Decycling cubic graphs

TL;DR

This paper advances understanding of decycling sets in cubic graphs by proving new structural guarantees and relaxing connectivity conditions, revealing a surprising link between decycling number and maximum genus.

Contribution

It proves that near-independent decycling sets with a tree complement always exist in certain cubic graphs and extends previous results to weaker connectivity assumptions.

Findings

Guarantees the existence of near-independent decycling sets with a tree complement.

Relates decycling number to the maximum genus of cubic graphs.

Weakens connectivity conditions needed for previous decycling results.

Abstract

A set of vertices of a graph $G$ is said to be decycling if its removal leaves an acyclic subgraph. The size of a smallest decycling set is the decycling number of $G$. Generally, at least $\lceil(n+2)/4\rceil$ vertices have to be removed in order to decycle a cubic graph on $n$ vertices.

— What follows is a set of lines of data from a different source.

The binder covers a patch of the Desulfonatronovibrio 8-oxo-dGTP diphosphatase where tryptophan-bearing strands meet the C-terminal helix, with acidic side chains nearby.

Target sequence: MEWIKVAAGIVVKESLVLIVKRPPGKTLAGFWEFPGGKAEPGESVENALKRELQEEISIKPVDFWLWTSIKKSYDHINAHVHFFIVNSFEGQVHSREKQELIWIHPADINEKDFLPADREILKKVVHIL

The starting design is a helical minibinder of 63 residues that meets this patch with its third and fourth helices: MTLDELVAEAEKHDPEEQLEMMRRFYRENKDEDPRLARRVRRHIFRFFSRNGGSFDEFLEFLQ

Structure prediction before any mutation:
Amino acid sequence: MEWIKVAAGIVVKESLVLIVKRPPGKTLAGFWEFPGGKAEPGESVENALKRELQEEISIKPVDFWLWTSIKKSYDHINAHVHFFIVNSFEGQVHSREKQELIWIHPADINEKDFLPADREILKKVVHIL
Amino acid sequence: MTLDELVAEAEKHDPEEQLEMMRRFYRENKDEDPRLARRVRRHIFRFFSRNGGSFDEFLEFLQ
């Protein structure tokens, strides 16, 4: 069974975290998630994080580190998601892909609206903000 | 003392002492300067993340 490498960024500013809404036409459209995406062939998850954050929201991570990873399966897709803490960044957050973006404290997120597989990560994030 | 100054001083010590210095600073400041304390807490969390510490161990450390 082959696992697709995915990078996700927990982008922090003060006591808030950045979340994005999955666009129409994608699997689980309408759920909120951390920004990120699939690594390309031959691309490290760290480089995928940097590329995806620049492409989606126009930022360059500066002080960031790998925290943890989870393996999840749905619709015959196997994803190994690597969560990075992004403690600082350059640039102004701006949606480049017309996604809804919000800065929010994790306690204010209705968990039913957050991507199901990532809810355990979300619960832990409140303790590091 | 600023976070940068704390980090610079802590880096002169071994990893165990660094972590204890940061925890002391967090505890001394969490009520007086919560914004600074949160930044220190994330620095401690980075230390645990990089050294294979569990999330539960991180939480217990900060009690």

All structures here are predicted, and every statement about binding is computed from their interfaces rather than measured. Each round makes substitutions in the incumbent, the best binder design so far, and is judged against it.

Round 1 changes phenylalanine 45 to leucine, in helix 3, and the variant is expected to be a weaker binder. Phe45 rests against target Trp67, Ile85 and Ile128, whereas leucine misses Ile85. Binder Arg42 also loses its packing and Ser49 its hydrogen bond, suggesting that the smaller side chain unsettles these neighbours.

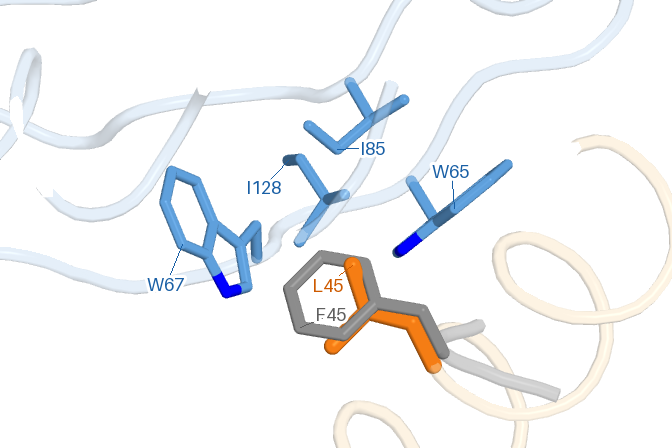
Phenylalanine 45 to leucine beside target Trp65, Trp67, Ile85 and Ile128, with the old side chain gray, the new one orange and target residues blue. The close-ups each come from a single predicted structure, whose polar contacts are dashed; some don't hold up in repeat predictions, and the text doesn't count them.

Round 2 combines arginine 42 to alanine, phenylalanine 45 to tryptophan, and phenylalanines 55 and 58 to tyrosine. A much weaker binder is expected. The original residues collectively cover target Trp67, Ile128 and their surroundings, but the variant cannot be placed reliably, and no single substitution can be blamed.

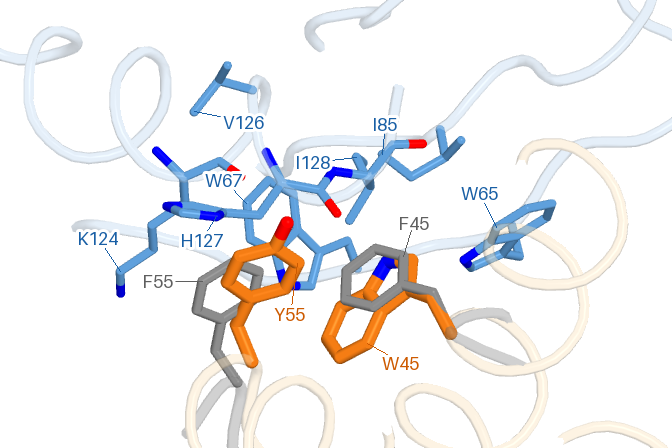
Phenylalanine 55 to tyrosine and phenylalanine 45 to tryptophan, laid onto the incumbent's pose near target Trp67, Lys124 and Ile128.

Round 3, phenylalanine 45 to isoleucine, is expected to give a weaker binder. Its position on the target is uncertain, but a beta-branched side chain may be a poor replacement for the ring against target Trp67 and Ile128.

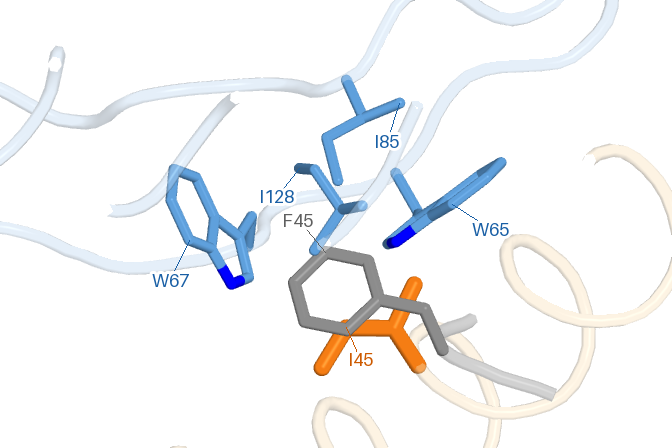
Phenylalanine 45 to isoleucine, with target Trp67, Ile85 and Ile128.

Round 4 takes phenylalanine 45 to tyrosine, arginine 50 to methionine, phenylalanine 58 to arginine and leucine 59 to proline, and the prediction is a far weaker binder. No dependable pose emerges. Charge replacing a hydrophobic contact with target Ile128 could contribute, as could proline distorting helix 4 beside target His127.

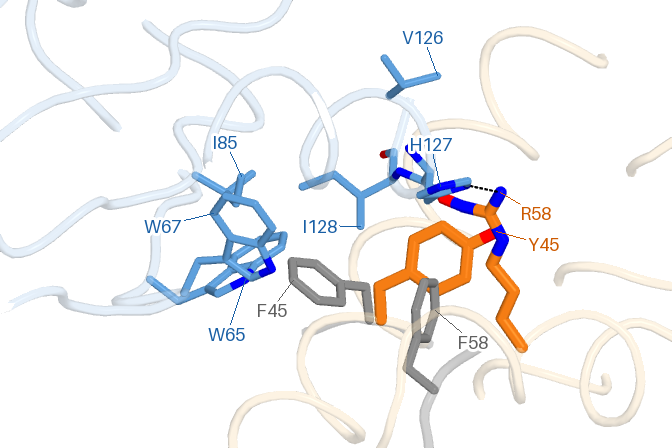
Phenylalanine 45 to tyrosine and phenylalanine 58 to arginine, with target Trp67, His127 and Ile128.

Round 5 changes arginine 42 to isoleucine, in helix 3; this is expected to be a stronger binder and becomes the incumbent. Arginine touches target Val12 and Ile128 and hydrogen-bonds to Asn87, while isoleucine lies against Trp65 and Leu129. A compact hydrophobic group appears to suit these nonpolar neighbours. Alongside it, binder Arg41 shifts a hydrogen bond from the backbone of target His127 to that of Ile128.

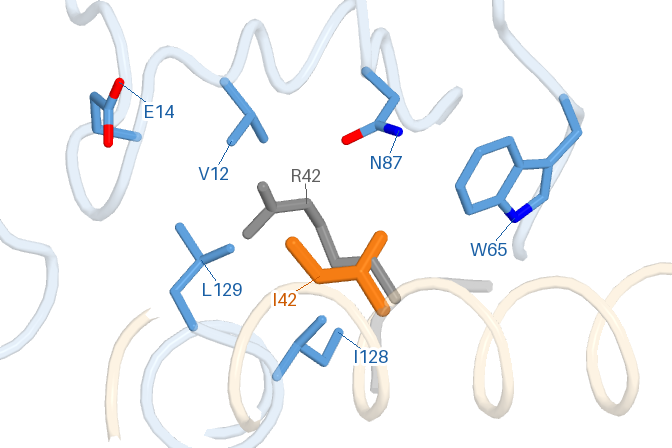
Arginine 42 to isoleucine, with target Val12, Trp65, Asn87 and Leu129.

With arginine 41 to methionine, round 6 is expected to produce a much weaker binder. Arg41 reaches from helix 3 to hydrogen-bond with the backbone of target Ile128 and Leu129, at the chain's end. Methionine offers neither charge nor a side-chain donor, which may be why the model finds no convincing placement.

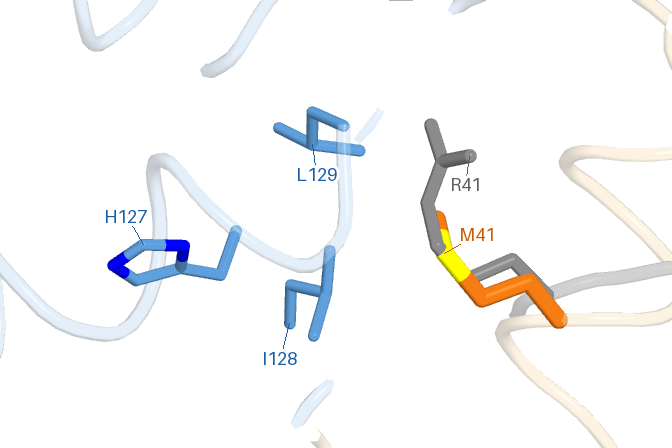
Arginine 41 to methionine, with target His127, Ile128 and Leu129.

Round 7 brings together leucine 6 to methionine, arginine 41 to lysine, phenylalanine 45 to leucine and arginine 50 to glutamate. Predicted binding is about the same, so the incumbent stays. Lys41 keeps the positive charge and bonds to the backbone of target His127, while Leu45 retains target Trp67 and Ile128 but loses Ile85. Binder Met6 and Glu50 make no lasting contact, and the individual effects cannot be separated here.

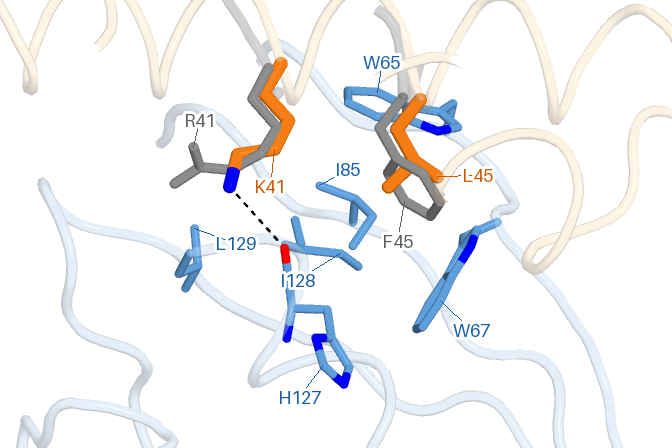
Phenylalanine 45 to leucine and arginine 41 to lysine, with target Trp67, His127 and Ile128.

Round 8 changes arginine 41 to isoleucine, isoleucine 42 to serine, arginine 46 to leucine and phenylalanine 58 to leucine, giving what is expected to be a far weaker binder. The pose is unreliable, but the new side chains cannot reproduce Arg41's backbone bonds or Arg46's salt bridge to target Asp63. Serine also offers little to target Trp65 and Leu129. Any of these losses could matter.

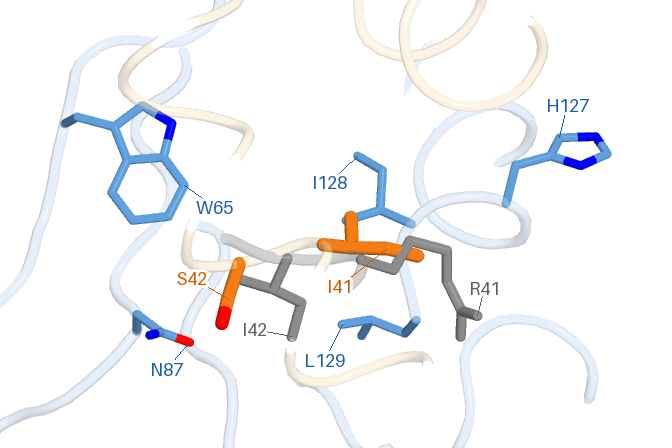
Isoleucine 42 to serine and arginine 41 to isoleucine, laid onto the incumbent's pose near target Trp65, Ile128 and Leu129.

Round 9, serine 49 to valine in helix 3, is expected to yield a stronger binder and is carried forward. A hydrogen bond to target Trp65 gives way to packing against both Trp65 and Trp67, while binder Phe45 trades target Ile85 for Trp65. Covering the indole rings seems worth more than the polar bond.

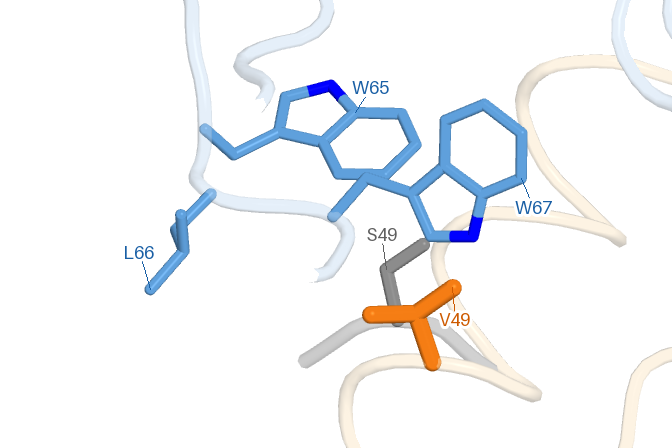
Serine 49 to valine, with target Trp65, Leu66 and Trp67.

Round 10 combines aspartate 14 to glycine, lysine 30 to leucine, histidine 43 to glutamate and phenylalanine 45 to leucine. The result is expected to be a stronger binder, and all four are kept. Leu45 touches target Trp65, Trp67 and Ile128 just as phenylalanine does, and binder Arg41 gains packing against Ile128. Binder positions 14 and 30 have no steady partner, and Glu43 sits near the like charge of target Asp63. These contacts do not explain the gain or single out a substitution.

In 1979, Payan and Sakarovitch proved that the decycling number of a cyclically $4$-edge-connected cubic graph of order $n$ equals $\lceil (n+2)/4\rceil$. In addition, they characterised the structure of minimum decycling sets and their complements. If $n\equiv 2\pmod4$, then $G$ has a decycling set which is independent and its complement induces a tree. If $n\equiv 0\pmod4$, then one of two possibilities occurs: either $G$ has an independent decycling set whose complement induces a forest of two trees, or the decycling set is near-independent (which means that it induces a single edge) and its complement induces a tree. In this paper we strengthen the result of Payan and Sakarovitch by proving that the latter possibility (a near-independent set and a tree) can always be guaranteed. Moreover, we relax the assumption of cyclic $4$-edge-connectivity to a significantly weaker condition expressed through the canonical decomposition of 3-connected cubic graphs into cyclically $4$-edge-connected ones. Our methods substantially use a surprising and seemingly distant relationship between the decycling number and the maximum genus of a cubic graph.